## [Aim of the task]
Find every line in the records below that holds the word "charged", and copy each one.

+++ Materials provided

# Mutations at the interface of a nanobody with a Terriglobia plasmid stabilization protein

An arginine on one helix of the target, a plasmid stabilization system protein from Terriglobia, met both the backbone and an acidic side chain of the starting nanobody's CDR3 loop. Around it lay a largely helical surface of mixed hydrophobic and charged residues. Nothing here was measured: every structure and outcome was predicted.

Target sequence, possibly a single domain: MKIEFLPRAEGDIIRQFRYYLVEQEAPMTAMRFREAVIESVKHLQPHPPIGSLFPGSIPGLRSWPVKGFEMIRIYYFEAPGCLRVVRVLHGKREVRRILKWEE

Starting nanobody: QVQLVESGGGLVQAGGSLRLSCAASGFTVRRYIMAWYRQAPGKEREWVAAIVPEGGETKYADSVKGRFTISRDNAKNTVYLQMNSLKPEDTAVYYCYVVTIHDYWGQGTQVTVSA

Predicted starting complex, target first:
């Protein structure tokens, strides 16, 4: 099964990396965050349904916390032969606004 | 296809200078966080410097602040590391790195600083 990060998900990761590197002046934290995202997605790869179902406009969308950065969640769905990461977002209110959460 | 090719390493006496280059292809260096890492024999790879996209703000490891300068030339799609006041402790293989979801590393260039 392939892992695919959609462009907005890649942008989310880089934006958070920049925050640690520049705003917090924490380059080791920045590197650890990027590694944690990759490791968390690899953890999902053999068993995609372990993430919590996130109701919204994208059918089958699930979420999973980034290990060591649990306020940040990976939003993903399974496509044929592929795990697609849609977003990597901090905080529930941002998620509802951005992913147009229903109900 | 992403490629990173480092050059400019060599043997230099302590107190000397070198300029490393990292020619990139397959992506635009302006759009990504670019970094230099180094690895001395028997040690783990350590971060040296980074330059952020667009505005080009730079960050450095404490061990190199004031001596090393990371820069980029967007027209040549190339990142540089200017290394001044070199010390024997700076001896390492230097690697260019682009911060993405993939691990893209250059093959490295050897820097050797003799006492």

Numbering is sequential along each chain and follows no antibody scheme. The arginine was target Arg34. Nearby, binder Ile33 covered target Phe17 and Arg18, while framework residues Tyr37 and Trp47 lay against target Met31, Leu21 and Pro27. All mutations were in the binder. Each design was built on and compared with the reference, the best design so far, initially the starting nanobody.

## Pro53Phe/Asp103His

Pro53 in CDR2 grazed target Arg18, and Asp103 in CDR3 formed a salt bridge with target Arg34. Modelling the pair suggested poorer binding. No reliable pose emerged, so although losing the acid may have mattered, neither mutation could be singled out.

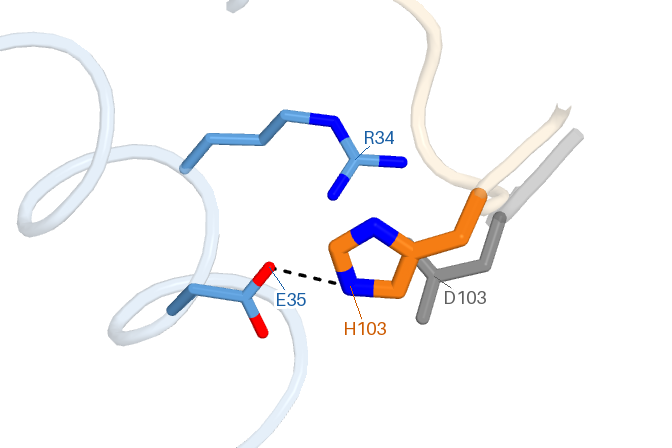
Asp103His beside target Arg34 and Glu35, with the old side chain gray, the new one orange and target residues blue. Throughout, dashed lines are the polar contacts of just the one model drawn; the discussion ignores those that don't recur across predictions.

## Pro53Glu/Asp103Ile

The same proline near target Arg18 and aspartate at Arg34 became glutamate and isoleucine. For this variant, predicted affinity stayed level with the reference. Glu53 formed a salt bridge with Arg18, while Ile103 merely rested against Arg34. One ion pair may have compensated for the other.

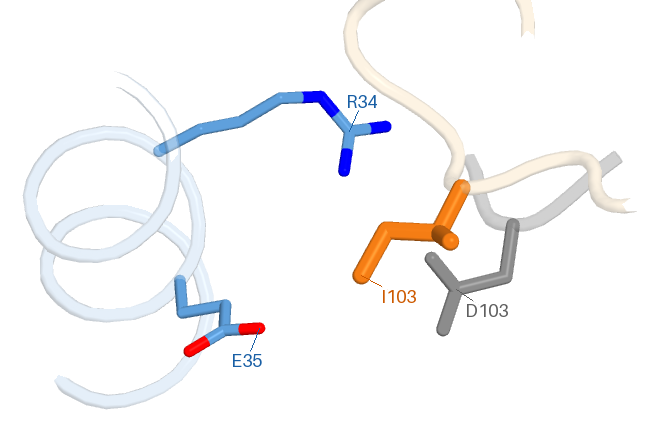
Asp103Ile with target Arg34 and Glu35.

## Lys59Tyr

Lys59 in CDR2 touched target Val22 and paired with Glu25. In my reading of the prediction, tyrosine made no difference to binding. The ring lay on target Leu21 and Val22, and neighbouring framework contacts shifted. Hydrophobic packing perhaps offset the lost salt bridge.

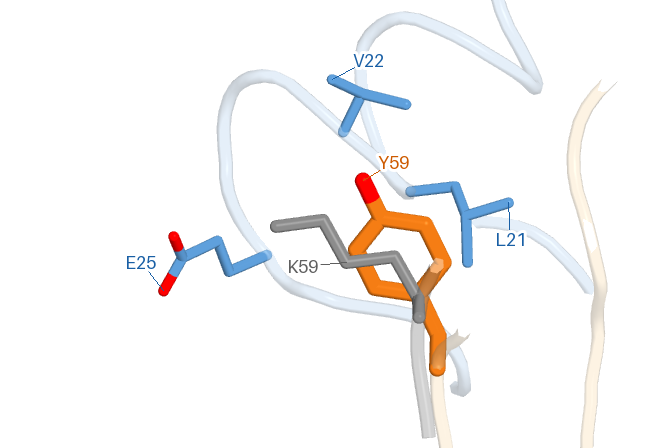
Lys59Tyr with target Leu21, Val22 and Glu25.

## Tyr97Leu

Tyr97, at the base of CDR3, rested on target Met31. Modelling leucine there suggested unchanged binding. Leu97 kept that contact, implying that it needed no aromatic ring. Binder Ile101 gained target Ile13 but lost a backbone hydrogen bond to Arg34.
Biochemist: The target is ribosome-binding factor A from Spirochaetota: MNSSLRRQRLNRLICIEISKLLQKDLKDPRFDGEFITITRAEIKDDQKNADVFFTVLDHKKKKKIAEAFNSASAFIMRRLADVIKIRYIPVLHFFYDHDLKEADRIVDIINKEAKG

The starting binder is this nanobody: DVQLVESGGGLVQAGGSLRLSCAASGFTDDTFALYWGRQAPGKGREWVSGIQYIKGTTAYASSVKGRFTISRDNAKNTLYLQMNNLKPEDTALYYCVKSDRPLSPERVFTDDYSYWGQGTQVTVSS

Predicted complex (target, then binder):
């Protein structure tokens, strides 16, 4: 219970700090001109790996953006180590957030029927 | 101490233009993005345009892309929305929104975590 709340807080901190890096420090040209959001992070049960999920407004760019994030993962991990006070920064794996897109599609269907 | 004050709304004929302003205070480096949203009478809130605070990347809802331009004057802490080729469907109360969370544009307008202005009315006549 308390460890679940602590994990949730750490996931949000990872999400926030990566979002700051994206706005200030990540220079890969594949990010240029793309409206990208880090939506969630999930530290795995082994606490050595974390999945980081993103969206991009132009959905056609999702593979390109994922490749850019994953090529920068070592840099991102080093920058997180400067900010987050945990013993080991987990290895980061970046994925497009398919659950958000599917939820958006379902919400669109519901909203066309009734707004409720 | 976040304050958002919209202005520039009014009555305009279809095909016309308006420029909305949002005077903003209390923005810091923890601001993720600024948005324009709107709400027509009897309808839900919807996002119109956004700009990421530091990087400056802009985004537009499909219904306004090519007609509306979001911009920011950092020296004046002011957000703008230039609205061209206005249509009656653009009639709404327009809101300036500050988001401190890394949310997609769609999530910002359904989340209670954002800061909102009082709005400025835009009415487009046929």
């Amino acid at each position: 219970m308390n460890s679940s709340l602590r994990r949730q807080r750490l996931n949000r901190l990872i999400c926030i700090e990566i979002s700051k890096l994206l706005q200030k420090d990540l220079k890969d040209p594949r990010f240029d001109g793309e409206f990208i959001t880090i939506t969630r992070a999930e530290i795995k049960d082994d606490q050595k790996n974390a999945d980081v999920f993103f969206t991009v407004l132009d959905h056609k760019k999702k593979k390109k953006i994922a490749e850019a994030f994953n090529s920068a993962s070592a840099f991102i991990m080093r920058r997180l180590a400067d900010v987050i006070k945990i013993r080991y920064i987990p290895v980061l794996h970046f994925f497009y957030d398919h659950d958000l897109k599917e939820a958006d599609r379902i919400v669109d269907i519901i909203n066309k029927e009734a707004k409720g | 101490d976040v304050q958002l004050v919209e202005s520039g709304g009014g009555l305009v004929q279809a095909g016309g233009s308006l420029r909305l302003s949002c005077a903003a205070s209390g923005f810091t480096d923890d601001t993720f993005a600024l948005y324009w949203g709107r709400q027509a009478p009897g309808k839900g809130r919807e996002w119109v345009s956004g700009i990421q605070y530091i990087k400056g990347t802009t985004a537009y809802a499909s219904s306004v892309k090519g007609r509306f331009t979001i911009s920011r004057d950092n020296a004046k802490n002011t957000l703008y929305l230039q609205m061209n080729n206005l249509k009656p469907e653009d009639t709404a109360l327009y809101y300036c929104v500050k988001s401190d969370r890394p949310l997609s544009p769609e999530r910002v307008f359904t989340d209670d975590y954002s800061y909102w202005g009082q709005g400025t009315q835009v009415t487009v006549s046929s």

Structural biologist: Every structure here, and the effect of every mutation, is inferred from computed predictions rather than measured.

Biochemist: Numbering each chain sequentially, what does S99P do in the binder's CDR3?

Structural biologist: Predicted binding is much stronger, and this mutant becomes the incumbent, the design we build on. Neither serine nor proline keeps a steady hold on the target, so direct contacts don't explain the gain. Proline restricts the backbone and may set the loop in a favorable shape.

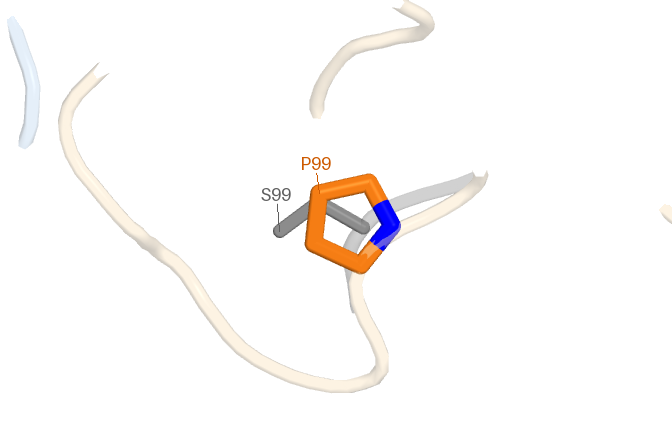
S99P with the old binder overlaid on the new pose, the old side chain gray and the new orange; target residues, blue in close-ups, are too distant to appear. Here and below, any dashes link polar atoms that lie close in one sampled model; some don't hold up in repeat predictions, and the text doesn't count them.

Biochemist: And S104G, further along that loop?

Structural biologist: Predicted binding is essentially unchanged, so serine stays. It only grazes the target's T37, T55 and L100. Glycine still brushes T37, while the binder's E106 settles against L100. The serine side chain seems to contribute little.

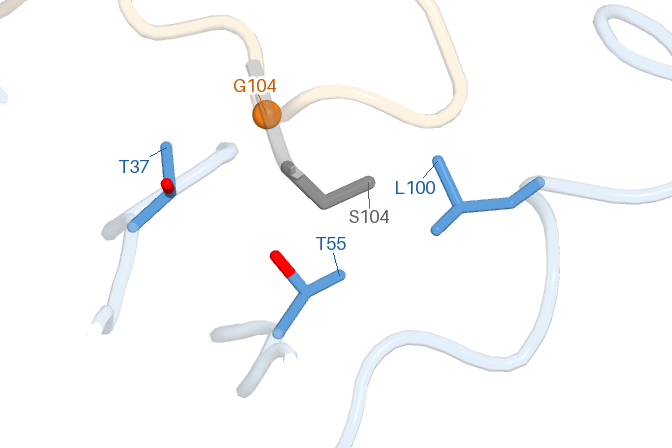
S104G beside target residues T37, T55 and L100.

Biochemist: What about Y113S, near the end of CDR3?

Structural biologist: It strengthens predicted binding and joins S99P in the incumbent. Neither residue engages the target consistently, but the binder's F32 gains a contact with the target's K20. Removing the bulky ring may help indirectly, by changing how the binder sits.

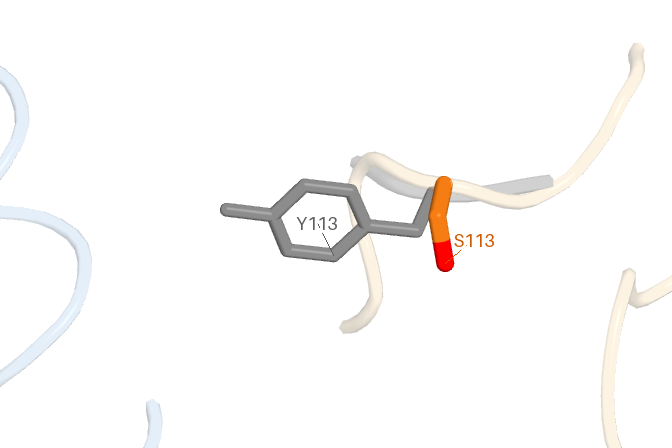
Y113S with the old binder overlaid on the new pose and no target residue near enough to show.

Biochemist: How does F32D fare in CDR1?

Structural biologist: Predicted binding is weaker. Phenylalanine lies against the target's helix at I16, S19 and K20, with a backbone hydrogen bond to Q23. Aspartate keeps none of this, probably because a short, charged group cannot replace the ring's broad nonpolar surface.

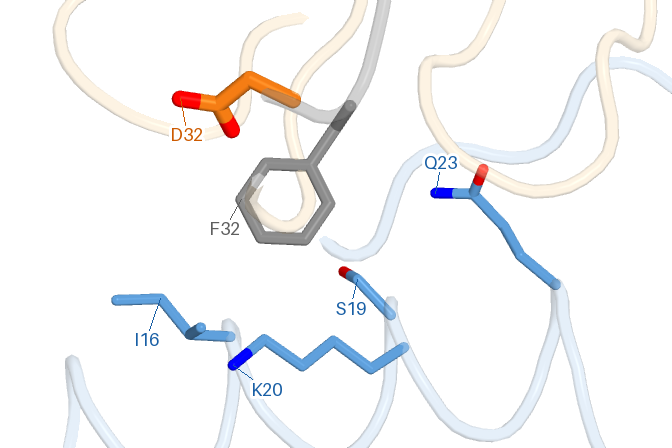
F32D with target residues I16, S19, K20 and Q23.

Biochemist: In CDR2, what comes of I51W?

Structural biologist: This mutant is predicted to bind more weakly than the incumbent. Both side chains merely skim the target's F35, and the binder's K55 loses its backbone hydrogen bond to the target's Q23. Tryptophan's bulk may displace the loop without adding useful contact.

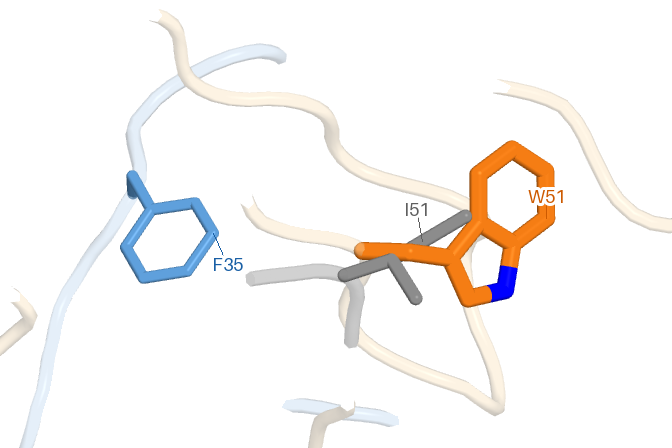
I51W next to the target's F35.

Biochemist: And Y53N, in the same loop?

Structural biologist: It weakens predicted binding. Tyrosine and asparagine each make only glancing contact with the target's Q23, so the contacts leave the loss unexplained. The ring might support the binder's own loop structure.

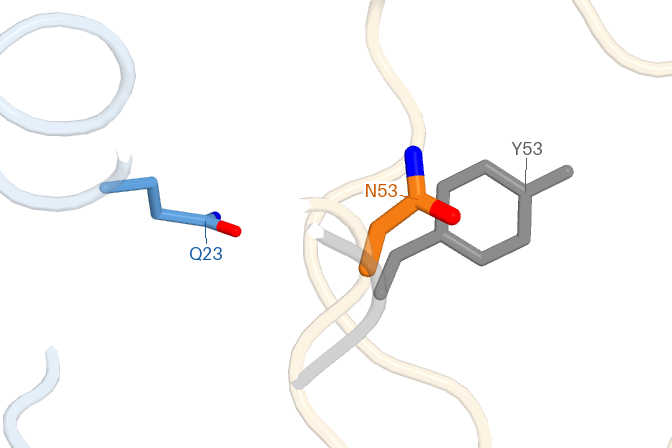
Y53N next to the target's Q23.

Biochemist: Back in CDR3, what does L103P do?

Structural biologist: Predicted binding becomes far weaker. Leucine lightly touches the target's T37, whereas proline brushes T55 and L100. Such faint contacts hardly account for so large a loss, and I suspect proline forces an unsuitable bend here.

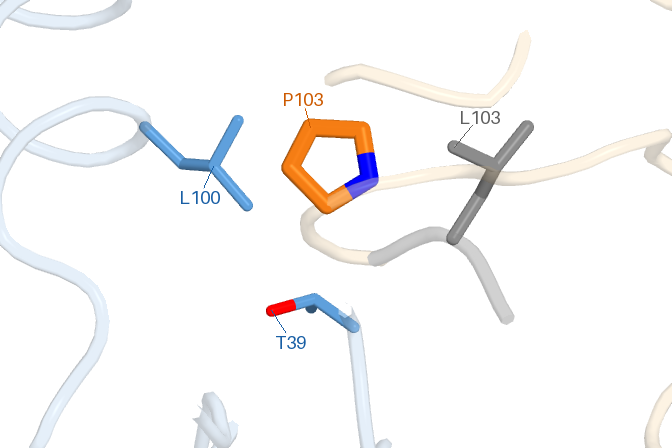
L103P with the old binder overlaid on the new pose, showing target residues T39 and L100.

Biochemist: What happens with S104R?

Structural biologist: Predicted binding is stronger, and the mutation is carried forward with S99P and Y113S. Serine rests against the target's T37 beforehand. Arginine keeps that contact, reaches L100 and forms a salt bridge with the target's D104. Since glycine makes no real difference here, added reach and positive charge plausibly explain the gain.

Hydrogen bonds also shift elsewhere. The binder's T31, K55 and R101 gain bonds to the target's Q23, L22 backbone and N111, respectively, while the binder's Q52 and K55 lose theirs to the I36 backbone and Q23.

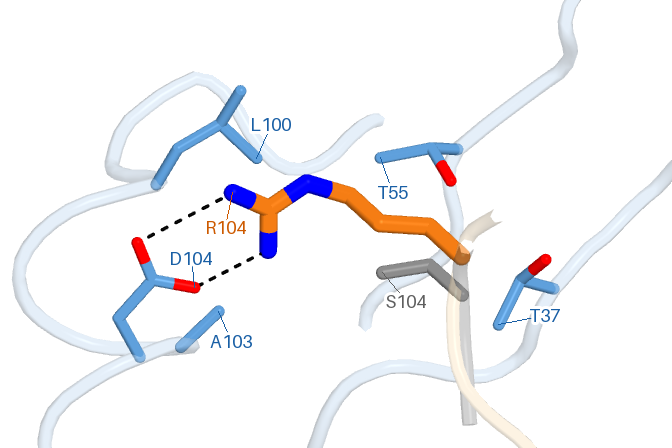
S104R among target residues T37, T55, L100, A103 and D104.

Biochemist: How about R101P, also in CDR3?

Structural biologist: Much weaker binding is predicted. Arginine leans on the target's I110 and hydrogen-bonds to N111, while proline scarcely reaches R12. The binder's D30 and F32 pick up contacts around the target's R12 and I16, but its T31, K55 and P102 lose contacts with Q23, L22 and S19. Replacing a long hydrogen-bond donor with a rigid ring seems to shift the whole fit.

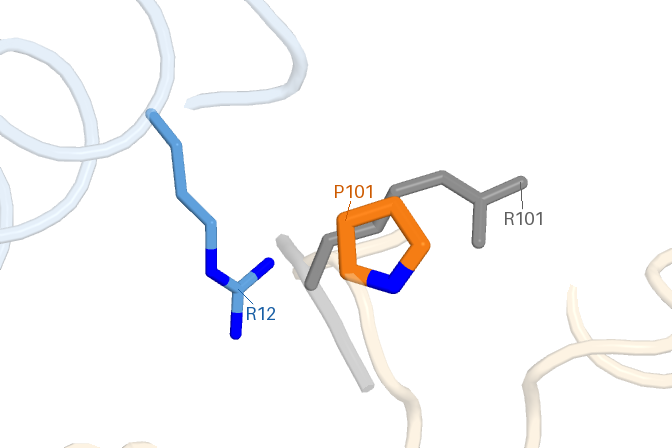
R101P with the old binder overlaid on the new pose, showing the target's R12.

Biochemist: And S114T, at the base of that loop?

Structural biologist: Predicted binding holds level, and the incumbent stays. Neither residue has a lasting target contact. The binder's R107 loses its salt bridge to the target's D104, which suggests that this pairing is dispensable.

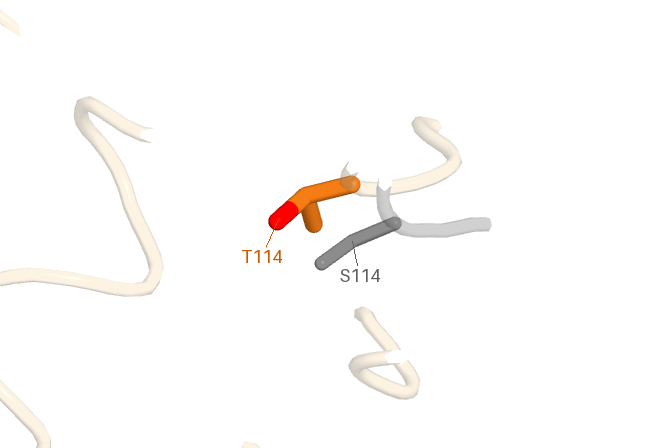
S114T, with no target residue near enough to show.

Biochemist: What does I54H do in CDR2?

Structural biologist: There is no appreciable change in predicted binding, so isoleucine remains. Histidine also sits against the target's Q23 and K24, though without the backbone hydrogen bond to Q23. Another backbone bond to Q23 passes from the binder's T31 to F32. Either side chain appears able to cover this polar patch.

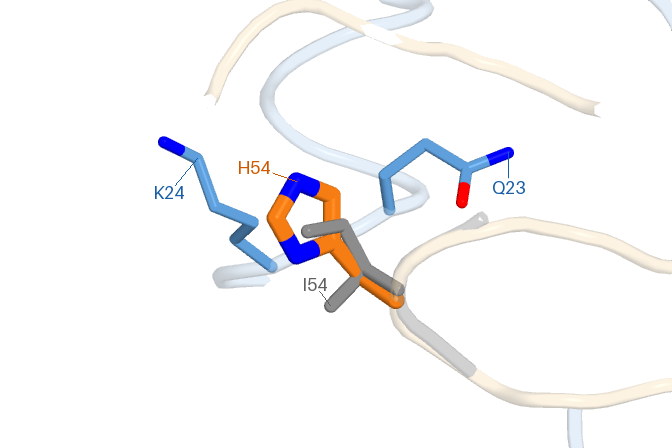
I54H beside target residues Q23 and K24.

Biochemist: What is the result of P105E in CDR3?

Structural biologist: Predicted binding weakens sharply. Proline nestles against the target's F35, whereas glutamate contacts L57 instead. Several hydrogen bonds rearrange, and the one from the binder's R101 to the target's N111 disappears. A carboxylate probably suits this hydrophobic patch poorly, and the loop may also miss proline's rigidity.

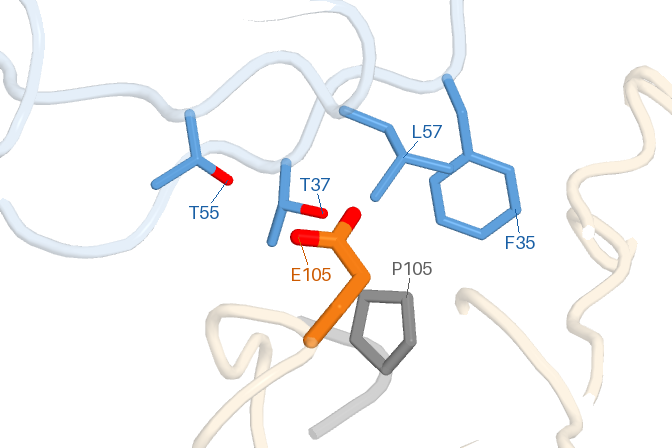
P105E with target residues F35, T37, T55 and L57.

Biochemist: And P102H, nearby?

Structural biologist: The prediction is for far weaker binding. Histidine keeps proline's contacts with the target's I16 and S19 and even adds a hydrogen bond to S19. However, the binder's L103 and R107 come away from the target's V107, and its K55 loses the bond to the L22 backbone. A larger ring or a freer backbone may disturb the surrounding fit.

++++++

## [Answer box]
An arginine on one helix of the target, a plasmid stabilization system protein from Terriglobia, met both the backbone and an acidic side chain of the starting nanobody's CDR3 loop. Around it lay a largely helical surface of mixed hydrophobic and charged residues. Nothing here was measured: every structure and outcome was predicted.
Structural biologist: Predicted binding is weaker. Phenylalanine lies against the target's helix at I16, S19 and K20, with a backbone hydrogen bond to Q23. Aspartate keeps none of this, probably because a short, charged group cannot replace the ring's broad nonpolar surface.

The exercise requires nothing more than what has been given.